* **Task directions**
Among the entries, how many lines carry the string "with"? Give the number and nothing else.

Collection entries
+ + +
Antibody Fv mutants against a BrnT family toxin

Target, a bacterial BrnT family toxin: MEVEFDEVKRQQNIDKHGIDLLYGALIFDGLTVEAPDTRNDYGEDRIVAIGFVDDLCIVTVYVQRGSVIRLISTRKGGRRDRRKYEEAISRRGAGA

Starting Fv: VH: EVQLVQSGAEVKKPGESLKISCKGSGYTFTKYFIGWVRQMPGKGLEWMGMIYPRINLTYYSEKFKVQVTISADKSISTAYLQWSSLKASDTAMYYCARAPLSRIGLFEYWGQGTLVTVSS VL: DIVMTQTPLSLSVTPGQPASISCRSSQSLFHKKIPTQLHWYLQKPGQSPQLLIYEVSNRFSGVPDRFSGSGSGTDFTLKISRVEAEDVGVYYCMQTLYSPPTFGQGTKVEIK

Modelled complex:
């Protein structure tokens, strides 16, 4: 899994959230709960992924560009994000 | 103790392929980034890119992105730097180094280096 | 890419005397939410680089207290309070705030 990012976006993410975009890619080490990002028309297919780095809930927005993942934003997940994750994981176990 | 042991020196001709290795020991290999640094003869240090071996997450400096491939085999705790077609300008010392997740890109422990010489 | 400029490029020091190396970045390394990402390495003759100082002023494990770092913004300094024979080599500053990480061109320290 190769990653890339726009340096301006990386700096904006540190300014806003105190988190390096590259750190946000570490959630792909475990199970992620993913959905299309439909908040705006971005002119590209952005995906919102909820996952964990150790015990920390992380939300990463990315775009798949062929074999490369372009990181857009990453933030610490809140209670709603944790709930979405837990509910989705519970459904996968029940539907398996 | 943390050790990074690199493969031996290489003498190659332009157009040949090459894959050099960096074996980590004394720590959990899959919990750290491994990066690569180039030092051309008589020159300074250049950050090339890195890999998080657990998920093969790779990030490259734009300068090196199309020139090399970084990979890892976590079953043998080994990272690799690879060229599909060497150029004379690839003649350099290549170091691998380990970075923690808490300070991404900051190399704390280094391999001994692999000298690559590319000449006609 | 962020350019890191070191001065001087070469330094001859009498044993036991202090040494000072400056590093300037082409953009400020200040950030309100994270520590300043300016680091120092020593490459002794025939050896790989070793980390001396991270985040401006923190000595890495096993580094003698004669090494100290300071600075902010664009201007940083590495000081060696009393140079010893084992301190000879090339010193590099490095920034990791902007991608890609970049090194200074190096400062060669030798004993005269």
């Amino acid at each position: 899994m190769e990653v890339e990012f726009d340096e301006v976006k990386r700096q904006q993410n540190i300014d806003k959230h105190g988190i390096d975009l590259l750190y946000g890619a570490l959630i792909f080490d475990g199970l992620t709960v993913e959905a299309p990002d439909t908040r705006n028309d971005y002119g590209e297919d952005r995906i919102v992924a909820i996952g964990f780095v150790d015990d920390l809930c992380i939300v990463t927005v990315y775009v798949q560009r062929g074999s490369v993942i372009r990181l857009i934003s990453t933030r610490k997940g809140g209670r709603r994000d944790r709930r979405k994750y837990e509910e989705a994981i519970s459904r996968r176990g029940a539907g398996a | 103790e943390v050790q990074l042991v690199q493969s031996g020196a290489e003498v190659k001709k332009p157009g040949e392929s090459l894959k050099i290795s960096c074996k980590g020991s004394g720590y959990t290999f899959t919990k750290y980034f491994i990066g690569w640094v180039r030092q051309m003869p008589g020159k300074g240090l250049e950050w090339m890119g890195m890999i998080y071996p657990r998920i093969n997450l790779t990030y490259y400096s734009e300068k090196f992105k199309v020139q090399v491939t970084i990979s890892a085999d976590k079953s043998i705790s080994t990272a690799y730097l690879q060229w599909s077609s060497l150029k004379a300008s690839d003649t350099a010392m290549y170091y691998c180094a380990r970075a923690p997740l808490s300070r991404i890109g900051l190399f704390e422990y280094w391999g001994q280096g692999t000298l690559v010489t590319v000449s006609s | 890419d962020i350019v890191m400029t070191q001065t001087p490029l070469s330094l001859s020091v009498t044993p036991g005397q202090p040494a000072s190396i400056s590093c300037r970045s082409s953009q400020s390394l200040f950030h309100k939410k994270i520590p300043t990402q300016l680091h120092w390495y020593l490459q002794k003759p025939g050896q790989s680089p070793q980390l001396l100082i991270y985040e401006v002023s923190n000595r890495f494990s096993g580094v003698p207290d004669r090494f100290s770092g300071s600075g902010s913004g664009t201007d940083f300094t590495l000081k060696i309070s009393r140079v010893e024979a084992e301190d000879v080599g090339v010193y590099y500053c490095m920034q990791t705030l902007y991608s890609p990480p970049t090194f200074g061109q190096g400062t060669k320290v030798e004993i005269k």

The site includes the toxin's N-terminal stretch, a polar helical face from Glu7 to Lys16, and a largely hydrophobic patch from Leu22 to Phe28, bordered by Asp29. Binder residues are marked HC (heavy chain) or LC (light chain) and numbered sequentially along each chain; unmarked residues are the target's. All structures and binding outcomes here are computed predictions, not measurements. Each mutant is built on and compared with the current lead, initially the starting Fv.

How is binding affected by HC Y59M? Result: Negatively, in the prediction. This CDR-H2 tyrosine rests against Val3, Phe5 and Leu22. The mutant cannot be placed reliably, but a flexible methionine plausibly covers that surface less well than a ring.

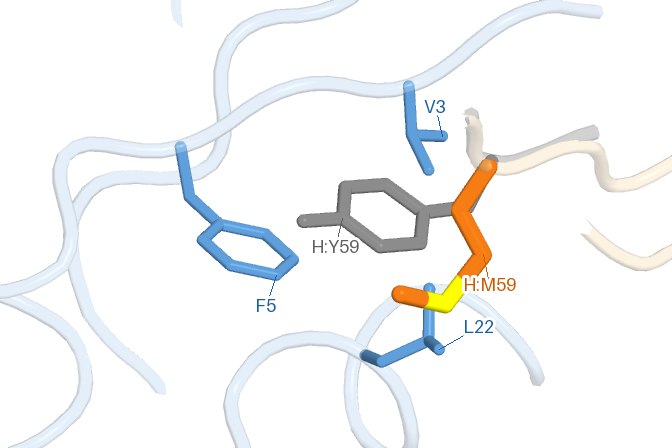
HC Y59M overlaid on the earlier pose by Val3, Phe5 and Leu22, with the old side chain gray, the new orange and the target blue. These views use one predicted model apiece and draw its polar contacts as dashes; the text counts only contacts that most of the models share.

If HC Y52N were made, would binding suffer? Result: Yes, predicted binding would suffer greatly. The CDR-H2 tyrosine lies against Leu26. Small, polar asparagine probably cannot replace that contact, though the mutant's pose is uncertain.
+ + +
* **Task answer**
2